韩书宁眼眸微微动了动,膝盖跪地犹如针刺,已经痛得麻木,“这么多年来,女儿心性如何,难道阿娘就一点不知悉?还是在您的眼里,女儿的为人就是如此不堪?”
祠堂内的灯火明亮映出她无奈与苦涩的神情,几缕凌乱散落的乌发覆在脸颊旁,令她整个人透着一股无声的悲戚与孤寂。
“……”
韩不离明显面色一僵,暗暗咬住牙根没有说话,却隐隐加深力度攥紧鞭子。
夜凉如水,跪地已久,韩书宁抵不住捂住胸口,剧烈地咳嗽几声。
站立人的沉默未语,与刚刚连续不断的责问相比,她心里已了然。
没有回答便是回答。
韩书宁盯着面前唯一令她感受暖意的烛火,又道:“伤人者自伤,害人者自害。您刚刚所言,事实本是如此,陈氏执掌府里中馈多年,宅院上下都由他说了算,那些仆人早就看眼色行事惯了。至于…。。陈氏小产是人为还是意外,我只能说善恶之报,如影随形,皆是他该自己承负的,您为何不相信?”

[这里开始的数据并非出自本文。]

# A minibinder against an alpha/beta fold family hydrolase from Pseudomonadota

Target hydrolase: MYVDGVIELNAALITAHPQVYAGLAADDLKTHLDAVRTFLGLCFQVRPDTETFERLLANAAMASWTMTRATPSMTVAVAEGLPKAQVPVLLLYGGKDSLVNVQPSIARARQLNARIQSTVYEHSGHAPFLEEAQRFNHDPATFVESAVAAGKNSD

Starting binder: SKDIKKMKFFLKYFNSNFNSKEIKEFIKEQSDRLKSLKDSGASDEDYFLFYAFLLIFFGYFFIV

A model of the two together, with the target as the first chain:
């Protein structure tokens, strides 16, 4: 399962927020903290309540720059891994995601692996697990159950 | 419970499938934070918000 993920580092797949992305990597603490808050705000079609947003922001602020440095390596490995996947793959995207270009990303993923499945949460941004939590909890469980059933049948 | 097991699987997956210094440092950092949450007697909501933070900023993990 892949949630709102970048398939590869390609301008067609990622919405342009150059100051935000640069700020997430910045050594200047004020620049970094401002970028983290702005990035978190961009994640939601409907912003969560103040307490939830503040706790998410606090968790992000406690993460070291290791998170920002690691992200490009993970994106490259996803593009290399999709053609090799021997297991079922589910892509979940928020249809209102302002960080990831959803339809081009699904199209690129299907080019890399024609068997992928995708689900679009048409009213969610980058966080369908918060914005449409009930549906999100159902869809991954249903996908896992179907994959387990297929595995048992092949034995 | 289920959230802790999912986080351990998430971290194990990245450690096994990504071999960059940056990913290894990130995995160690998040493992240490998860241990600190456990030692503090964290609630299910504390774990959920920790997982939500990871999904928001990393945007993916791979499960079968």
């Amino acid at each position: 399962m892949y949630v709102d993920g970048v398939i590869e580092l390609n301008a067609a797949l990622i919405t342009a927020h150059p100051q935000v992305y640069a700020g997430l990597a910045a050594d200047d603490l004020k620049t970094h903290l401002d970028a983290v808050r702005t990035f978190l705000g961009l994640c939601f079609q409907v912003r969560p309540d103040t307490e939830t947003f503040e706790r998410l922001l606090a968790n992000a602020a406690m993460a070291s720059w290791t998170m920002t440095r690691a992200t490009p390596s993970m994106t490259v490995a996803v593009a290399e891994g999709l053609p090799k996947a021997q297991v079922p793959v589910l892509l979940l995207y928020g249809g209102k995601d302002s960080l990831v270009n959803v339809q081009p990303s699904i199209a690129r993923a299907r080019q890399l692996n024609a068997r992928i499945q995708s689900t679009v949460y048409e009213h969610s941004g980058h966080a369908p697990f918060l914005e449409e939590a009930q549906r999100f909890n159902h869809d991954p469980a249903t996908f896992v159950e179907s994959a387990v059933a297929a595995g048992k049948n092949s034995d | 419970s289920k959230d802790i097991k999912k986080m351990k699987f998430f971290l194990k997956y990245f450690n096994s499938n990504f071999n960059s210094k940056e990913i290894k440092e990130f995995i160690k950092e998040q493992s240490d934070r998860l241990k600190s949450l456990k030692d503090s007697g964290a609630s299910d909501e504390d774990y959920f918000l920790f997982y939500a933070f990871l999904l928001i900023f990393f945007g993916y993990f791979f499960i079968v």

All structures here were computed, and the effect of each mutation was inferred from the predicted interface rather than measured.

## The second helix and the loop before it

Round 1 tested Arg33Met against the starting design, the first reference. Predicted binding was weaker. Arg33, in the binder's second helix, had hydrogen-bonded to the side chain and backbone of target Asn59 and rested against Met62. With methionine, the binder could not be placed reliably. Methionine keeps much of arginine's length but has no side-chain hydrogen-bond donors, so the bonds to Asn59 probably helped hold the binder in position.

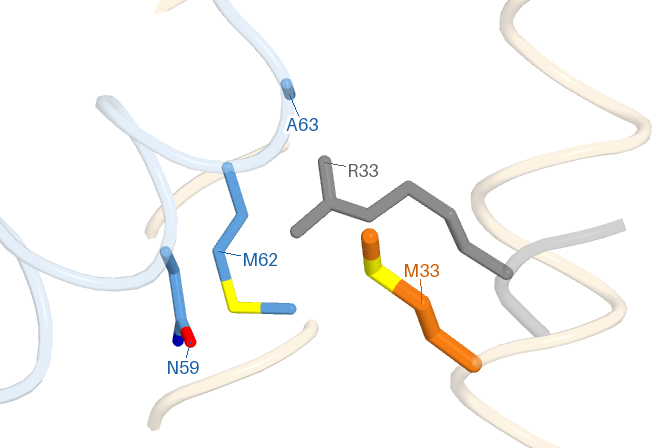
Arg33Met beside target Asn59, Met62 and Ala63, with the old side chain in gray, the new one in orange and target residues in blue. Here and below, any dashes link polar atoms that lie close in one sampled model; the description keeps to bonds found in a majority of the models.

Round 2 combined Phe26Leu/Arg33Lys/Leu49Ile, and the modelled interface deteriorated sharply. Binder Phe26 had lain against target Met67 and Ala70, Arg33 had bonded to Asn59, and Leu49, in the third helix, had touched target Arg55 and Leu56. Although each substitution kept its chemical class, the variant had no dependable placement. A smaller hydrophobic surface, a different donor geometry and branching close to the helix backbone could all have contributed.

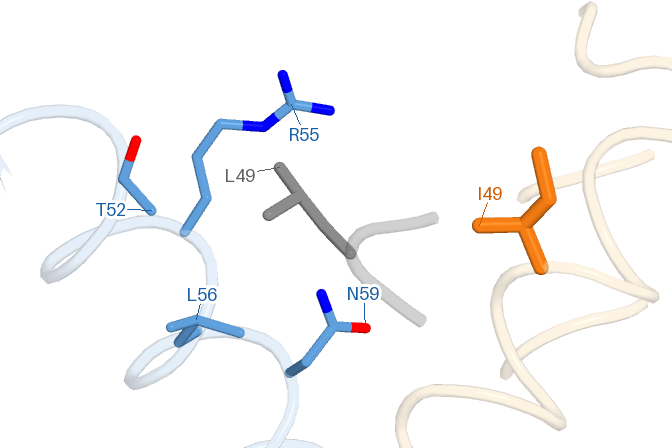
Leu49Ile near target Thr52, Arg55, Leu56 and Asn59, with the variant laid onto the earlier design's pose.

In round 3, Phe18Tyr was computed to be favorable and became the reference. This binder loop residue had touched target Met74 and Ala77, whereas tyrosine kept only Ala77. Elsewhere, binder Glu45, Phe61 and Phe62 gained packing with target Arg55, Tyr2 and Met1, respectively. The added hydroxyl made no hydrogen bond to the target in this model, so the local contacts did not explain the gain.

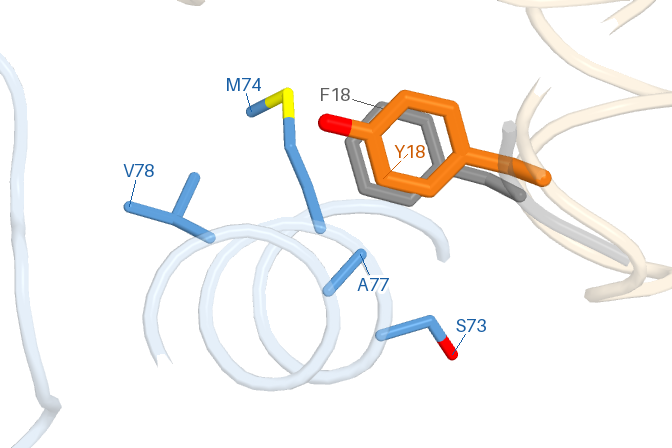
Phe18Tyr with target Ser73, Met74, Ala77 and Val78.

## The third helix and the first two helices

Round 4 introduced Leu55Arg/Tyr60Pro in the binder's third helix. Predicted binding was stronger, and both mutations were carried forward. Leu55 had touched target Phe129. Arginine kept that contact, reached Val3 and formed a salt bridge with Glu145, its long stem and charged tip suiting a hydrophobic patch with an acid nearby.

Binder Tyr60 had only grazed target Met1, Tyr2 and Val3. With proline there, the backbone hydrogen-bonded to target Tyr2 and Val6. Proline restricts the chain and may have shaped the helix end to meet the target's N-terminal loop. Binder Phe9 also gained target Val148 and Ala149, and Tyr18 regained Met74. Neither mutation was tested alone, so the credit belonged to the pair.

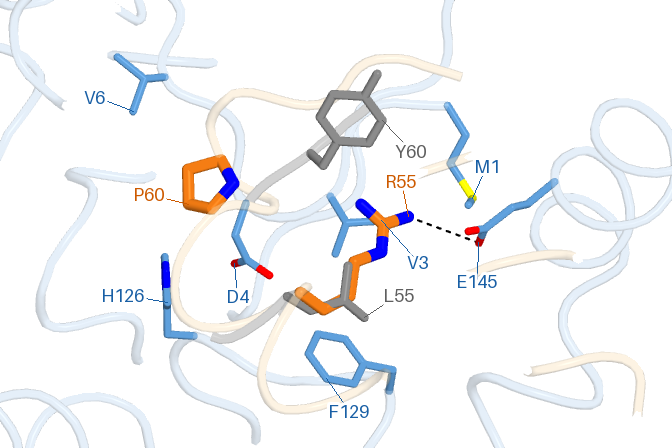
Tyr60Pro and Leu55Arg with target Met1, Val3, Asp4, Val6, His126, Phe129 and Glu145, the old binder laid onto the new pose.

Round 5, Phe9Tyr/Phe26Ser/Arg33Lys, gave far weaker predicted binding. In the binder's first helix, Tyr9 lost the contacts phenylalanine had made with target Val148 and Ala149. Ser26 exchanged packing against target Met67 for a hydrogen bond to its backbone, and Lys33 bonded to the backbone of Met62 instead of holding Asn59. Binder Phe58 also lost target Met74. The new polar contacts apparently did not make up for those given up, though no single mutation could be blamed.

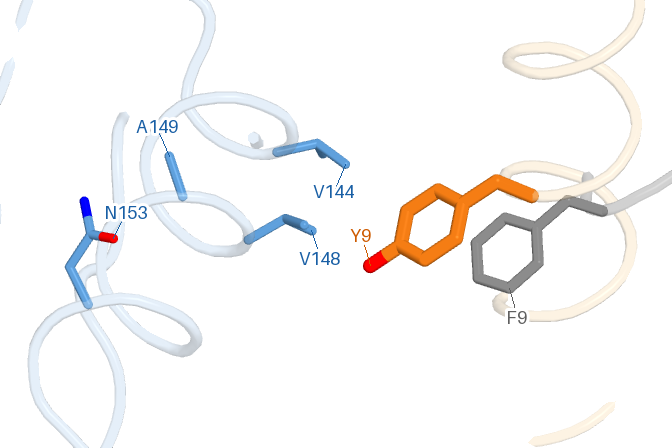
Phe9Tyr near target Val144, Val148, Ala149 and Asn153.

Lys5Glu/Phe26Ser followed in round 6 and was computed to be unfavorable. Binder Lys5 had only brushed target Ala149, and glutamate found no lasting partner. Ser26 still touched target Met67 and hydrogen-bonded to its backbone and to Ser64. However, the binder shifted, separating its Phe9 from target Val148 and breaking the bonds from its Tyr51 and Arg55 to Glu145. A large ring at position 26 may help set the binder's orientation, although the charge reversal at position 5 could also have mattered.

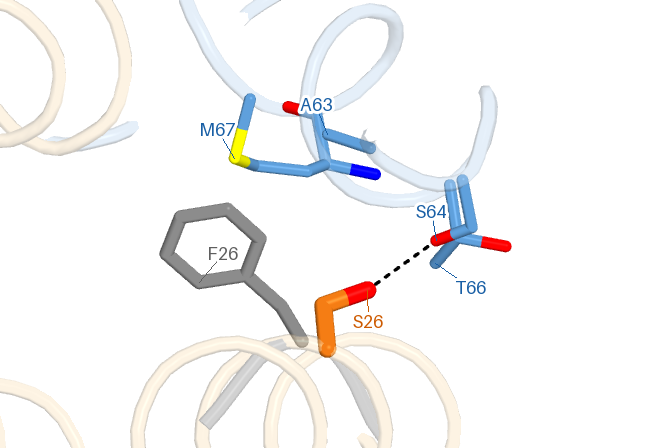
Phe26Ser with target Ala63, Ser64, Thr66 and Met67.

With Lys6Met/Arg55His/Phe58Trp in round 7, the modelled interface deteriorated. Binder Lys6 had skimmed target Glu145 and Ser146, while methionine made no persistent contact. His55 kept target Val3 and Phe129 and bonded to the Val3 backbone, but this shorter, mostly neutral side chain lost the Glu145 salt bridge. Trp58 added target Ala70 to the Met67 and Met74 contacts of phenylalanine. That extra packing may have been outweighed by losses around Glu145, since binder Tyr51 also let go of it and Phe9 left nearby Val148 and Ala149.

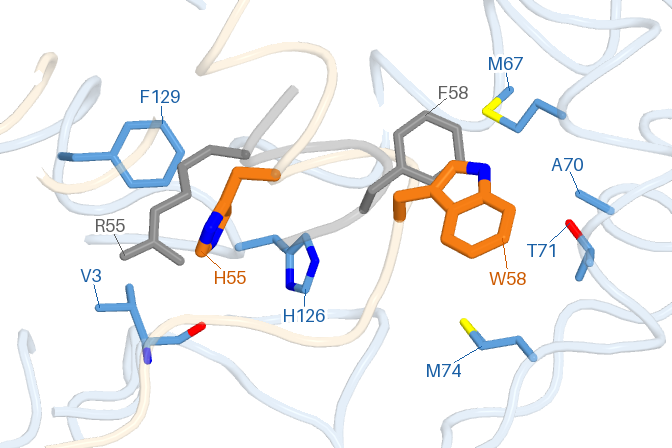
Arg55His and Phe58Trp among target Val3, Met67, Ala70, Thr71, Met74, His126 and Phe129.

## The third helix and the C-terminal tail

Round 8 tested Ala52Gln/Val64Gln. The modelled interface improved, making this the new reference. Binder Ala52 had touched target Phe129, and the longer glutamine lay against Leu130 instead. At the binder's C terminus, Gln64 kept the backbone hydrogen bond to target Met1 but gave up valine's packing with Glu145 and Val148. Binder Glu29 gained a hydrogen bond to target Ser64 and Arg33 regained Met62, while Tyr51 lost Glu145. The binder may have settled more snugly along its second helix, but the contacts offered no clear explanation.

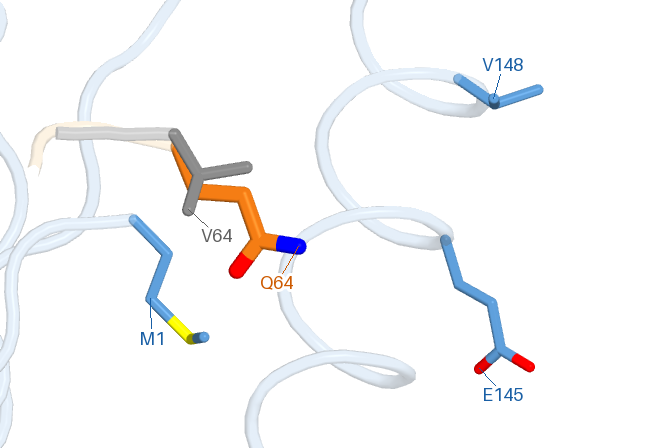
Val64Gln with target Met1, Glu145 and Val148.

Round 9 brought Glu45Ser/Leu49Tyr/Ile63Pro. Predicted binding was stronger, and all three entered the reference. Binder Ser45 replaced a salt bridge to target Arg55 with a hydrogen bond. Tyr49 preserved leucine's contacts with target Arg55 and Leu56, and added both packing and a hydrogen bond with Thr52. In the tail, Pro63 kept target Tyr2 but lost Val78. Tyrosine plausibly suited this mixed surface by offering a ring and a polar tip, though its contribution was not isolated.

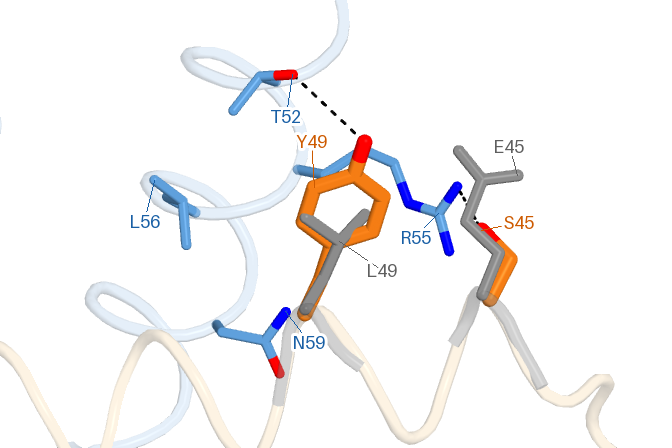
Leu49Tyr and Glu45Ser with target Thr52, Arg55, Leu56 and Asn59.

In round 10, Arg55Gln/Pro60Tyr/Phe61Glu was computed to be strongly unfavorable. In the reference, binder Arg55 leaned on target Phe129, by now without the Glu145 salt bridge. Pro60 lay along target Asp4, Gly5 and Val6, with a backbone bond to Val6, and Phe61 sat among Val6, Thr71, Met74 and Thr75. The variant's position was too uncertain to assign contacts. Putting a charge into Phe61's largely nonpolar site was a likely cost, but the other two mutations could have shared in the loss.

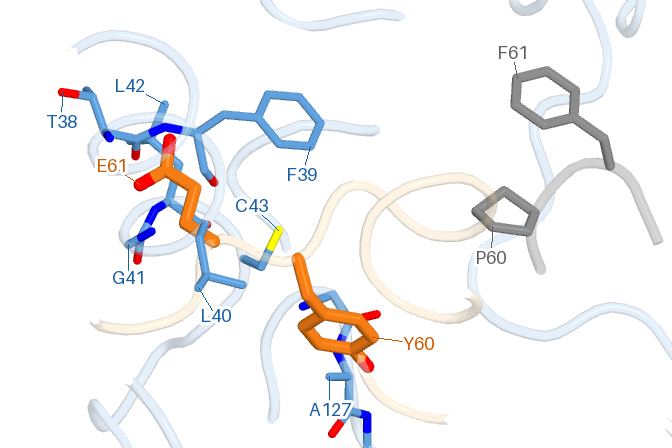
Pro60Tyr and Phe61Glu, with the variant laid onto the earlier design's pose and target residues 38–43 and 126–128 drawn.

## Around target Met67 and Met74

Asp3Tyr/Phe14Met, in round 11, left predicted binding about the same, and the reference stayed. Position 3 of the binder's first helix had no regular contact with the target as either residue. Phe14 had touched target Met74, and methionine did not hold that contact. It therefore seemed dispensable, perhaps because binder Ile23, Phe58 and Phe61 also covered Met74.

韩不离神色冷漠,却言辞激烈,“相信?你要我如何相信!陈氏为人如何,我比任何人都清楚!早年间外敌突袭我国朔北边境,你祖父在此期间突发恶疾,而我军务繁忙,不得不领旨出兵,这个家若不是有他在辛苦操持,替我分忧分劳,我怎能在外安心带兵打仗?这么多年来,他一直持家有方,府里被他打理得井井有条,也没有在外惹出是非……”
韩不离说到这,面容骤然变得格外狰狞,拿着竹节鞭怒指向韩书宁。
“反倒是……就连你虽非他亲生,但尽其长辈职责,从未有失公允,薄待过你呐!身为子女要孝顺,这鸟兽尚知哺乳恩,韩书宁你连对长辈都不敬,又要敬何人?”
敬何人?
她最想敬的人,却早已不在人世,这会儿胸腔之间溢出的酸楚与哀痛难抑制。
韩书宁语调怆然,喉咙涩得发疼,“陈氏手握府里中馈,理当为您分忧,这是他为人夫的本分与职责。他是您的侍夫,可并非我生父,对我何来长辈之责?既无养育又不是血亲,对他又何需孝敬之情?”
“住口!你……你岂有此理!”韩不离面色铁青,忿然作色。
韩书宁冰冷的手指攥握成拳,又继续道:“母父铸我血肉,幸得此人身。敬祖父,敬您,敬于我有养育恩的血亲,而我韩书宁这辈子,今生今世只会有一位父亲。”
韩不离怒火中烧,咬牙切齿道:“我发夫早逝,再纳一房,皆是情理之中,自古以来哪个女子不是三夫四侍!我知道这些年你虽不说,但一直对我纳侍夫心有不满,可我告诉你,我韩不离才是一家之主,只要我还活着,这个家还是我说了算。韩书宁,但你不要忘了……我夫郎、你亲生父亲是因何而死!”